Start of Block
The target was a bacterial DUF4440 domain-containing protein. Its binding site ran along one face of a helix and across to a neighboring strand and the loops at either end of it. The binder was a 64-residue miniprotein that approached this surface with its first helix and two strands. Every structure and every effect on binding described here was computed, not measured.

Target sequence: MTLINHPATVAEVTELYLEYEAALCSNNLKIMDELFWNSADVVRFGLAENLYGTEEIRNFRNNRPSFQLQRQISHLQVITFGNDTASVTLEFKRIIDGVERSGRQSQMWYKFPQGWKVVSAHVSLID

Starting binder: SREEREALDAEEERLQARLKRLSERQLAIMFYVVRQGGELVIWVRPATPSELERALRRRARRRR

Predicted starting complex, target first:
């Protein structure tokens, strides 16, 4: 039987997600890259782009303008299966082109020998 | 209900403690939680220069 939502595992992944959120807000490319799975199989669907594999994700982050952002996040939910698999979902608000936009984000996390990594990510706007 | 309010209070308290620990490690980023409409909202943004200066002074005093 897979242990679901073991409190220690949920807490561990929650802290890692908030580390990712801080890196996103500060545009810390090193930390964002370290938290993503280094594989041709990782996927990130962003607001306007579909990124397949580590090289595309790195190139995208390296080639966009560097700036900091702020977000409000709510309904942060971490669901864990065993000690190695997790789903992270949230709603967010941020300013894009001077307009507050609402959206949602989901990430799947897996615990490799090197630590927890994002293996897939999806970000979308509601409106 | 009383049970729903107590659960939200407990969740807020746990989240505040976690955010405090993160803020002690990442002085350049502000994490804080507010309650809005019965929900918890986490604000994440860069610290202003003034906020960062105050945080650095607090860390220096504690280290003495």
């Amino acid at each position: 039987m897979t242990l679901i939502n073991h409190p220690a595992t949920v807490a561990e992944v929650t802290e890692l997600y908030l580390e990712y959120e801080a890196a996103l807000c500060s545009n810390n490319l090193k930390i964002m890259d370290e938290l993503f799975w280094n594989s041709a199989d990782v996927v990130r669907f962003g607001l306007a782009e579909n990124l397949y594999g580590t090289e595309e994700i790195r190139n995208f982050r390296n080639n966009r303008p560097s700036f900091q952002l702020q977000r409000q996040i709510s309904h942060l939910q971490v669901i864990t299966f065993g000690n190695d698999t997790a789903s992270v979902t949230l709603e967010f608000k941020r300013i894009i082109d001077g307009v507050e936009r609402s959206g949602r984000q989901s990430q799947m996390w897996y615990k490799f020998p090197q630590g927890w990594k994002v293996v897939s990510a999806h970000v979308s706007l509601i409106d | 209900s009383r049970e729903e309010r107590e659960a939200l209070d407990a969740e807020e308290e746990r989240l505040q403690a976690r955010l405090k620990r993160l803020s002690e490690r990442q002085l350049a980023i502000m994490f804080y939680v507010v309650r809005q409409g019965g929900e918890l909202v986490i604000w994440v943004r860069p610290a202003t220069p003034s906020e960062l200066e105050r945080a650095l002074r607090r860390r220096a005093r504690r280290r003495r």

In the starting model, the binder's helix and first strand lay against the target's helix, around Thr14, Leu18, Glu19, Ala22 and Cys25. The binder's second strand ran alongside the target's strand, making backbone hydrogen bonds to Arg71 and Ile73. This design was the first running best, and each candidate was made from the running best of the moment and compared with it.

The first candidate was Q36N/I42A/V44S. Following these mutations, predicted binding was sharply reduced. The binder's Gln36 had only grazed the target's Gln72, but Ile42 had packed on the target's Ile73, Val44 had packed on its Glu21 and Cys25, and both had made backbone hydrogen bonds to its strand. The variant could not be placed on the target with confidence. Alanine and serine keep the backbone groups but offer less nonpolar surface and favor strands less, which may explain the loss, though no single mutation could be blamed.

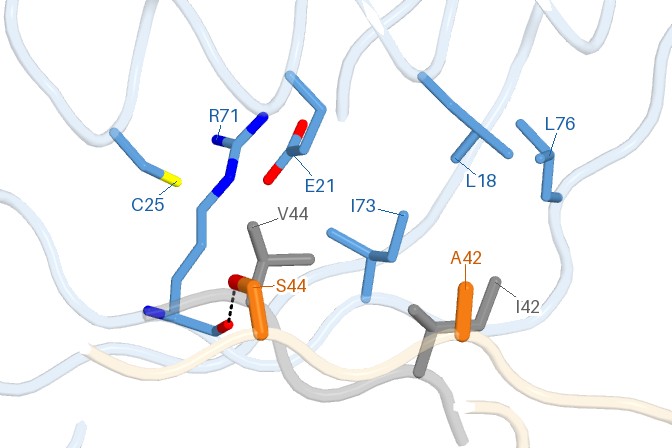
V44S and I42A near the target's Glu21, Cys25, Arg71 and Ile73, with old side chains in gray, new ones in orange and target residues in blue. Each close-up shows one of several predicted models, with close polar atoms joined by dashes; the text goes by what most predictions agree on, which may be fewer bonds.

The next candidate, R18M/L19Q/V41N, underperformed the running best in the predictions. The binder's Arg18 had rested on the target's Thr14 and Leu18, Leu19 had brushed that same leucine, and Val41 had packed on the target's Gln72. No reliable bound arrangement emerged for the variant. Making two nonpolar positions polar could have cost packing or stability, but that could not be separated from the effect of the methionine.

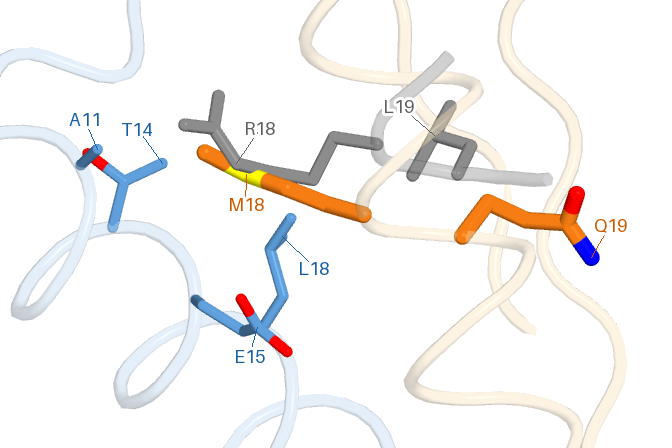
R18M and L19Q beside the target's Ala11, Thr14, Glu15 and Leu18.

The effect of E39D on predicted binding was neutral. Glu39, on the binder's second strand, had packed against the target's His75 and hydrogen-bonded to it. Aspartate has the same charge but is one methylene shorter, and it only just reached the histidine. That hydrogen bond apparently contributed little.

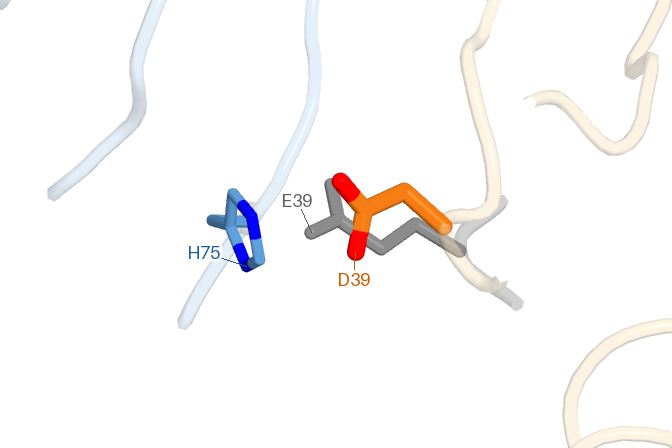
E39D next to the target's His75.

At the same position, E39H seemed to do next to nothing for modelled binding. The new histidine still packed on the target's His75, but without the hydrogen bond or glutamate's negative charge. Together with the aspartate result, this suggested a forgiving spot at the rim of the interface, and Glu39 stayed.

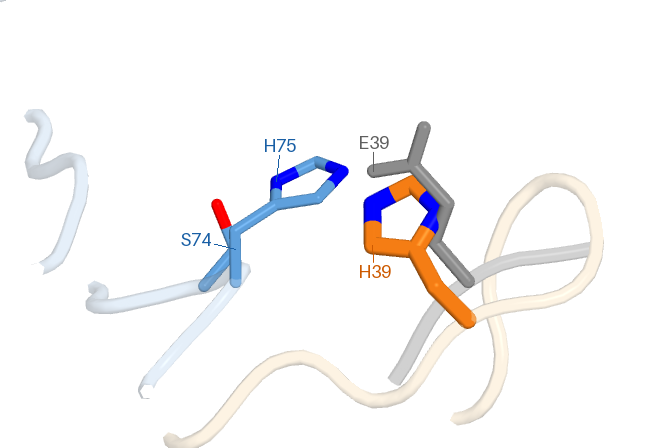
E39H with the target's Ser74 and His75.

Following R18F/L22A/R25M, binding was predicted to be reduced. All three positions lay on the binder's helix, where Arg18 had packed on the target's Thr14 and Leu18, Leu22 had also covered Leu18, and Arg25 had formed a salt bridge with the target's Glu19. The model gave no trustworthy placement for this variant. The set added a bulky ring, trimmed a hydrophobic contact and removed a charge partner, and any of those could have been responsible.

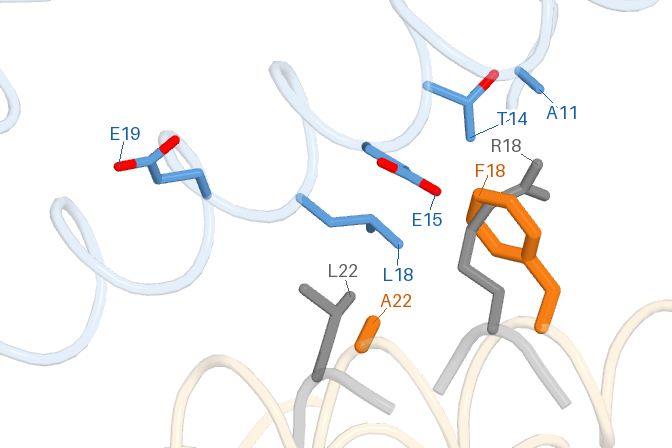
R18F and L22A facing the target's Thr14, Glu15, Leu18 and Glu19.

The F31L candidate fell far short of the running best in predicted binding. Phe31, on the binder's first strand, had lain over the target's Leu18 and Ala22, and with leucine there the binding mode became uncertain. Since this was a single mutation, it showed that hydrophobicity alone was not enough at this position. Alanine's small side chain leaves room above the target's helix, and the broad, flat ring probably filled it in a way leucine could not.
End of Block
■ Work required ■
Retype the material above exactly, images excluded.

■ Exercise response ■
The target was a bacterial DUF4440 domain-containing protein. Its binding site ran along one face of a helix and across to a neighboring strand and the loops at either end of it. The binder was a 64-residue miniprotein that approached this surface with its first helix and two strands. Every structure and every effect on binding described here was computed, not measured.

Target sequence: MTLINHPATVAEVTELYLEYEAALCSNNLKIMDELFWNSADVVRFGLAENLYGTEEIRNFRNNRPSFQLQRQISHLQVITFGNDTASVTLEFKRIIDGVERSGRQSQMWYKFPQGWKVVSAHVSLID

Starting binder: SREEREALDAEEERLQARLKRLSERQLAIMFYVVRQGGELVIWVRPATPSELERALRRRARRRR

Predicted starting complex, target first:
């Protein structure tokens, strides 16, 4: 039987997600890259782009303008299966082109020998 | 209900403690939680220069 939502595992992944959120807000490319799975199989669907594999994700982050952002996040939910698999979902608000936009984000996390990594990510706007 | 309010209070308290620990490690980023409409909202943004200066002074005093 897979242990679901073991409190220690949920807490561990929650802290890692908030580390990712801080890196996103500060545009810390090193930390964002370290938290993503280094594989041709990782996927990130962003607001306007579909990124397949580590090289595309790195190139995208390296080639966009560097700036900091702020977000409000709510309904942060971490669901864990065993000690190695997790789903992270949230709603967010941020300013894009001077307009507050609402959206949602989901990430799947897996615990490799090197630590927890994002293996897939999806970000979308509601409106 | 009383049970729903107590659960939200407990969740807020746990989240505040976690955010405090993160803020002690990442002085350049502000994490804080507010309650809005019965929900918890986490604000994440860069610290202003003034906020960062105050945080650095607090860390220096504690280290003495």
């Amino acid at each position: 039987m897979t242990l679901i939502n073991h409190p220690a595992t949920v807490a561990e992944v929650t802290e890692l997600y908030l580390e990712y959120e801080a890196a996103l807000c500060s545009n810390n490319l090193k930390i964002m890259d370290e938290l993503f799975w280094n594989s041709a199989d990782v996927v990130r669907f962003g607001l306007a782009e579909n990124l397949y594999g580590t090289e595309e994700i790195r190139n995208f982050r390296n080639n966009r303008p560097s700036f900091q952002l702020q977000r409000q996040i709510s309904h942060l939910q971490v669901i864990t299966f065993g000690n190695d698999t997790a789903s992270v979902t949230l709603e967010f608000k941020r300013i894009i082109d001077g307009v507050e936009r609402s959206g949602r984000q989901s990430q799947m996390w897996y615990k490799f020998p090197q630590g927890w990594k994002v293996v897939s990510a999806h970000v979308s706007l509601i409106d | 209900s009383r049970e729903e309010r107590e659960a939200l209070d407990a969740e807020e308290e746990r989240l505040q403690a976690r955010l405090k620990r993160l803020s002690e490690r990442q002085l350049a980023i502000m994490f804080y939680v507010v309650r809005q409409g019965g929900e918890l909202v986490i604000w994440v943004r860069p610290a202003t220069p003034s906020e960062l200066e105050r945080a650095l002074r607090r860390r220096a005093r504690r280290r003495r």

In the starting model, the binder's helix and first strand lay against the target's helix, around Thr14, Leu18, Glu19, Ala22 and Cys25. The binder's second strand ran alongside the target's strand, making backbone hydrogen bonds to Arg71 and Ile73. This design was the first running best, and each candidate was made from the running best of the moment and compared with it.

The first candidate was Q36N/I42A/V44S. Following these mutations, predicted binding was sharply reduced. The binder's Gln36 had only grazed the target's Gln72, but Ile42 had packed on the target's Ile73, Val44 had packed on its Glu21 and Cys25, and both had made backbone hydrogen bonds to its strand. The variant could not be placed on the target with confidence. Alanine and serine keep the backbone groups but offer less nonpolar surface and favor strands less, which may explain the loss, though no single mutation could be blamed.

V44S and I42A near the target's Glu21, Cys25, Arg71 and Ile73, with old side chains in gray, new ones in orange and target residues in blue. Each close-up shows one of several predicted models, with close polar atoms joined by dashes; the text goes by what most predictions agree on, which may be fewer bonds.

The next candidate, R18M/L19Q/V41N, underperformed the running best in the predictions. The binder's Arg18 had rested on the target's Thr14 and Leu18, Leu19 had brushed that same leucine, and Val41 had packed on the target's Gln72. No reliable bound arrangement emerged for the variant. Making two nonpolar positions polar could have cost packing or stability, but that could not be separated from the effect of the methionine.

R18M and L19Q beside the target's Ala11, Thr14, Glu15 and Leu18.

The effect of E39D on predicted binding was neutral. Glu39, on the binder's second strand, had packed against the target's His75 and hydrogen-bonded to it. Aspartate has the same charge but is one methylene shorter, and it only just reached the histidine. That hydrogen bond apparently contributed little.

E39D next to the target's His75.

At the same position, E39H seemed to do next to nothing for modelled binding. The new histidine still packed on the target's His75, but without the hydrogen bond or glutamate's negative charge. Together with the aspartate result, this suggested a forgiving spot at the rim of the interface, and Glu39 stayed.

E39H with the target's Ser74 and His75.

Following R18F/L22A/R25M, binding was predicted to be reduced. All three positions lay on the binder's helix, where Arg18 had packed on the target's Thr14 and Leu18, Leu22 had also covered Leu18, and Arg25 had formed a salt bridge with the target's Glu19. The model gave no trustworthy placement for this variant. The set added a bulky ring, trimmed a hydrophobic contact and removed a charge partner, and any of those could have been responsible.

R18F and L22A facing the target's Thr14, Glu15, Leu18 and Glu19.

The F31L candidate fell far short of the running best in predicted binding. Phe31, on the binder's first strand, had lain over the target's Leu18 and Ala22, and with leucine there the binding mode became uncertain. Since this was a single mutation, it showed that hydrophobicity alone was not enough at this position. Alanine's small side chain leaves room above the target's helix, and the broad, flat ring probably filled it in a way leucine could not.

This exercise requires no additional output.